Przypomniała mi się ta stara pieśń i tak postanowiłam zacząć te moje dzisiejsze rozważania i wędrowanie.

A dziś zapraszam do Oglesby, IL, do parku stanowego Starved
Rock.
I dalej za tymi skałami następne kaniony (w sumie jest ich 18), rzeka Illinois i skały piaskowca.
Zakwitły już dzikie Marcinki 💜
Gdzieniegdzie zarumieniły się liście.
Kto mógł zasiać to dzikie wino?
La Salle Canyon opustoszał późnym popołudniem jakby specjalnie dla nas.
Z góry odkąd pamiętam spływał wodospad, ale od kilku tygodni nie było deszczu.
W pierwszej chwili pomyślałam, że ktoś zgubił sznurówkę.
Dobrze, że mam świetny zoom w komórce.😄😱
Okazało się, że to maleńki wąż wodny.
W tym roku jestem tu po raz pierwszy. Choć w poprzednich latach bywałam dużo, dużo częściej.
I tak sobie myślę, że najpiękniej jest tu jednak wczesną jesienią.
Kiedy przejdą już letnie tłumy i można się tym wszystkim cieszyć w odosobnieniu.
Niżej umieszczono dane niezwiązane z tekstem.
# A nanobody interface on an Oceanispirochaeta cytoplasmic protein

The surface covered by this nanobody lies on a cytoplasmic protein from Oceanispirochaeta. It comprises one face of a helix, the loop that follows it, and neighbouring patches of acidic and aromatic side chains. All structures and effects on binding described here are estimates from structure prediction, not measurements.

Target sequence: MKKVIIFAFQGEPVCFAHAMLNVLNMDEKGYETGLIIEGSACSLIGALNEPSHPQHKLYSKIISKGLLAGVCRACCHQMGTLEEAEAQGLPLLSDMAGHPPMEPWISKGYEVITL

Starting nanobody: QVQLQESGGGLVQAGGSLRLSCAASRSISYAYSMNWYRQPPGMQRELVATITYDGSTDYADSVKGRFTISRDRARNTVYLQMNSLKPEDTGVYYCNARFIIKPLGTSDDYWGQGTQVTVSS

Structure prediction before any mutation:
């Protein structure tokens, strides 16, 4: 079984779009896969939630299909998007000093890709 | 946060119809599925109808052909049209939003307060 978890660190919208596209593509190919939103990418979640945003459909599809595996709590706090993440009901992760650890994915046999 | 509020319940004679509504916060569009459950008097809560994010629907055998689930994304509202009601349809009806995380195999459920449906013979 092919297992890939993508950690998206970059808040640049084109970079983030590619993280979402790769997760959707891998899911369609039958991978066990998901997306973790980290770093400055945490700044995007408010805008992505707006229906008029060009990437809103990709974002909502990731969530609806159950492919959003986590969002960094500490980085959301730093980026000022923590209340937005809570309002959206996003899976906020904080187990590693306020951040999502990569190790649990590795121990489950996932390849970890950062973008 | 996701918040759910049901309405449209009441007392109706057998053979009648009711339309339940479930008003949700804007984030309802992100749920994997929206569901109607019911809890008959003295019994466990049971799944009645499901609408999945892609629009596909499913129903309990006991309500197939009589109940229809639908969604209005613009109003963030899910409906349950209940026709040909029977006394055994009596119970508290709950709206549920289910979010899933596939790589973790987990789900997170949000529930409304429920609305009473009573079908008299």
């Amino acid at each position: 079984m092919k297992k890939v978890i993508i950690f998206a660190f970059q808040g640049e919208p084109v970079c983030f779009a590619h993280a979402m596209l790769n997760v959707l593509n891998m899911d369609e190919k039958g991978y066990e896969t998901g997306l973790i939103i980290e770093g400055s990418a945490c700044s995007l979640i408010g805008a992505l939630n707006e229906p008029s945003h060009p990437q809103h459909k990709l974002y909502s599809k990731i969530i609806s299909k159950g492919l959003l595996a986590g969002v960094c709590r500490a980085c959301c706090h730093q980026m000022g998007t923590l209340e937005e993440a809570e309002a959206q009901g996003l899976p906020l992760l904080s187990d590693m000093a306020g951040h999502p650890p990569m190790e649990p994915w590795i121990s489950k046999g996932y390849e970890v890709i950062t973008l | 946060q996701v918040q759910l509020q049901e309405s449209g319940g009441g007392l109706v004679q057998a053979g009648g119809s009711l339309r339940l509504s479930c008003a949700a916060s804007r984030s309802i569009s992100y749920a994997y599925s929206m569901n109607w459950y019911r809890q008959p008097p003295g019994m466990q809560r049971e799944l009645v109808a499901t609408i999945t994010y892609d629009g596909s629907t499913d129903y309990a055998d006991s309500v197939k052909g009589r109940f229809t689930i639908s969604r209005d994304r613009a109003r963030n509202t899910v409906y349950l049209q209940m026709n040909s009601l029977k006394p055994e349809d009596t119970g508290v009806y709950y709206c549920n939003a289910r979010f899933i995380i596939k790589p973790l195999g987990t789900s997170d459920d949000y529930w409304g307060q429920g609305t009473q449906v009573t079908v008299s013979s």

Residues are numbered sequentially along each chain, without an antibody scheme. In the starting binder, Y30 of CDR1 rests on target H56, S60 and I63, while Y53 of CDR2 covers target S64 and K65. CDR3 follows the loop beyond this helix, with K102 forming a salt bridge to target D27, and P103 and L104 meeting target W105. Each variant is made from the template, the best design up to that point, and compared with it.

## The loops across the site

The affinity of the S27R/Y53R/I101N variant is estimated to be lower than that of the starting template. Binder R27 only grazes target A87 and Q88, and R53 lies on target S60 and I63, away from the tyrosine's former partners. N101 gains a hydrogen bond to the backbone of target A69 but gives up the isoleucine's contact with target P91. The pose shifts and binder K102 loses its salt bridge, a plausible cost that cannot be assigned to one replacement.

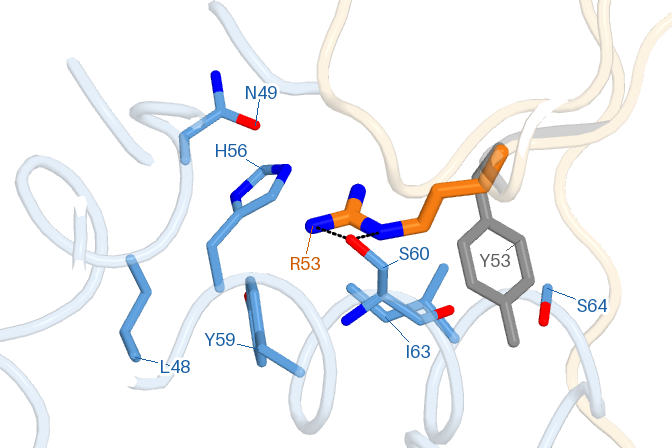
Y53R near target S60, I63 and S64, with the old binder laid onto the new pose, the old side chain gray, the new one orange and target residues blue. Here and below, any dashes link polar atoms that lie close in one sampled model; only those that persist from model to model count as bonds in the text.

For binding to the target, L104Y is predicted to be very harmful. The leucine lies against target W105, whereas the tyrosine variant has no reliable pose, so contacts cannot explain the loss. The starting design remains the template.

Wie ktoś, co to za grzyby?
Park Stanowy Starved Rock powstał dzięki wodom topniejącego lodowca. Był zamieszkany od dziesięciu tysięcy lat. Ostatnie plemiona, które zetknęły się z eksplorerami: Jolliet i Marquette w czasie ekspedycji z 1673r
to Illini i Kaskaskia. Ostatnia osada to The Grand Village, która znajdowała się po drugiej stronie rzeki na wysokości parku.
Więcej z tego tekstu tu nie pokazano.